:: The problem ::
Pull every line with "helix" from the data.

:: The input ::
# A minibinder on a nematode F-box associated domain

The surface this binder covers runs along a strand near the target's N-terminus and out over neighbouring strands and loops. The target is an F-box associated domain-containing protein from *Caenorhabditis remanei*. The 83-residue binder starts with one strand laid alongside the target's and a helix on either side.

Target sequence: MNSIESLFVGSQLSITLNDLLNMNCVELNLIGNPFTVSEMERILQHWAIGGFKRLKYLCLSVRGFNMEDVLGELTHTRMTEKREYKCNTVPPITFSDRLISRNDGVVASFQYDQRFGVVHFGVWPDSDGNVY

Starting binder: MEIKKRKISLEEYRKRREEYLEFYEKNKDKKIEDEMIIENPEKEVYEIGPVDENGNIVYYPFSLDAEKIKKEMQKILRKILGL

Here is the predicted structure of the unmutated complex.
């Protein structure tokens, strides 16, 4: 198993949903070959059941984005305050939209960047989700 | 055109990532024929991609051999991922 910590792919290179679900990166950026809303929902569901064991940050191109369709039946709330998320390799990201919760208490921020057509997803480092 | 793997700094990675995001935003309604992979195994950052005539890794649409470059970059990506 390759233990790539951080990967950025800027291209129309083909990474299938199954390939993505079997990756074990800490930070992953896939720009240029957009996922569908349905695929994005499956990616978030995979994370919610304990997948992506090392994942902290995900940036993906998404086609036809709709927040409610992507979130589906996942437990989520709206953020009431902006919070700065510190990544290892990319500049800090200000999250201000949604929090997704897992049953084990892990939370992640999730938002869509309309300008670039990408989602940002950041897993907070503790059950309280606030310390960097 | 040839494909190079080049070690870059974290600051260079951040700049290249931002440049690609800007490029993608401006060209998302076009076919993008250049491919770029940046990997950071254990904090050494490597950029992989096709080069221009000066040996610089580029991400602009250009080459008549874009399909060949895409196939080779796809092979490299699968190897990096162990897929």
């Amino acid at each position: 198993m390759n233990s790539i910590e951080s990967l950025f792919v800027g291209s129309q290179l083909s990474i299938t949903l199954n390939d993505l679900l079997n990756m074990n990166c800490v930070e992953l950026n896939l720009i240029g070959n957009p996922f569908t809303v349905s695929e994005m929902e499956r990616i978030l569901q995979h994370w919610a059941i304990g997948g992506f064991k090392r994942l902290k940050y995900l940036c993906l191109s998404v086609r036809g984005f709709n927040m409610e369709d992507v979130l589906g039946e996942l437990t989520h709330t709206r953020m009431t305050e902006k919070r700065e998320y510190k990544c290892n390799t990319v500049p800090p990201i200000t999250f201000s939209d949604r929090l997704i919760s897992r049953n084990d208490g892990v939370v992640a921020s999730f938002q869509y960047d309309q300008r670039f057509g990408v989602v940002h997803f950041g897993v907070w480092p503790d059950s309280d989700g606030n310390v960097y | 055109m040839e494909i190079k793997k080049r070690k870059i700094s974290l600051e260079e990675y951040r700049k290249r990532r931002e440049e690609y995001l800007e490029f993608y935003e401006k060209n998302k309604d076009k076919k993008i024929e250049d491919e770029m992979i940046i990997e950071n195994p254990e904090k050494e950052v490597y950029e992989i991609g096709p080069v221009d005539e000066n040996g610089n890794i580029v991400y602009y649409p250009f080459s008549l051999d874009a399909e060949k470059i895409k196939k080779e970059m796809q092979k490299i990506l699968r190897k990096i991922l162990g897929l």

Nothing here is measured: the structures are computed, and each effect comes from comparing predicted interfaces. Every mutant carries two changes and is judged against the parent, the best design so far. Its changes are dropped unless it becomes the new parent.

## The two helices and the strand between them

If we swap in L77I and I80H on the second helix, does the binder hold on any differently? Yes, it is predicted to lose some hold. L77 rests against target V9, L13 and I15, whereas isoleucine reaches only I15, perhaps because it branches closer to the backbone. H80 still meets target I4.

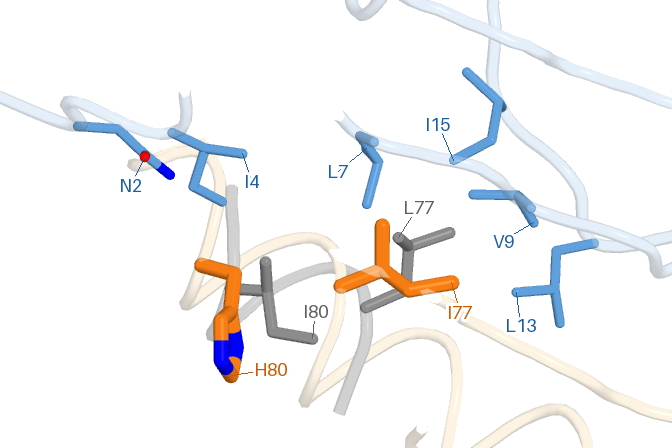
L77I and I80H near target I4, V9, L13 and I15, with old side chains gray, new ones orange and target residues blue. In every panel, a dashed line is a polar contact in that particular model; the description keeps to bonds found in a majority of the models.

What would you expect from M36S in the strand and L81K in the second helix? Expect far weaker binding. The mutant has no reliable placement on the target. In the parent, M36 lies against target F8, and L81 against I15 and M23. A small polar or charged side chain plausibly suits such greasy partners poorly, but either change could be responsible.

:: Solution ::
The surface this binder covers runs along a strand near the target's N-terminus and out over neighbouring strands and loops. The target is an F-box associated domain-containing protein from *Caenorhabditis remanei*. The 83-residue binder starts with one strand laid alongside the target's and a helix on either side.
If we swap in L77I and I80H on the second helix, does the binder hold on any differently? Yes, it is predicted to lose some hold. L77 rests against target V9, L13 and I15, whereas isoleucine reaches only I15, perhaps because it branches closer to the backbone. H80 still meets target I4.
What would you expect from M36S in the strand and L81K in the second helix? Expect far weaker binding. The mutant has no reliable placement on the target. In the parent, M36 lies against target F8, and L81 against I15 and M23. A small polar or charged side chain plausibly suits such greasy partners poorly, but either change could be responsible.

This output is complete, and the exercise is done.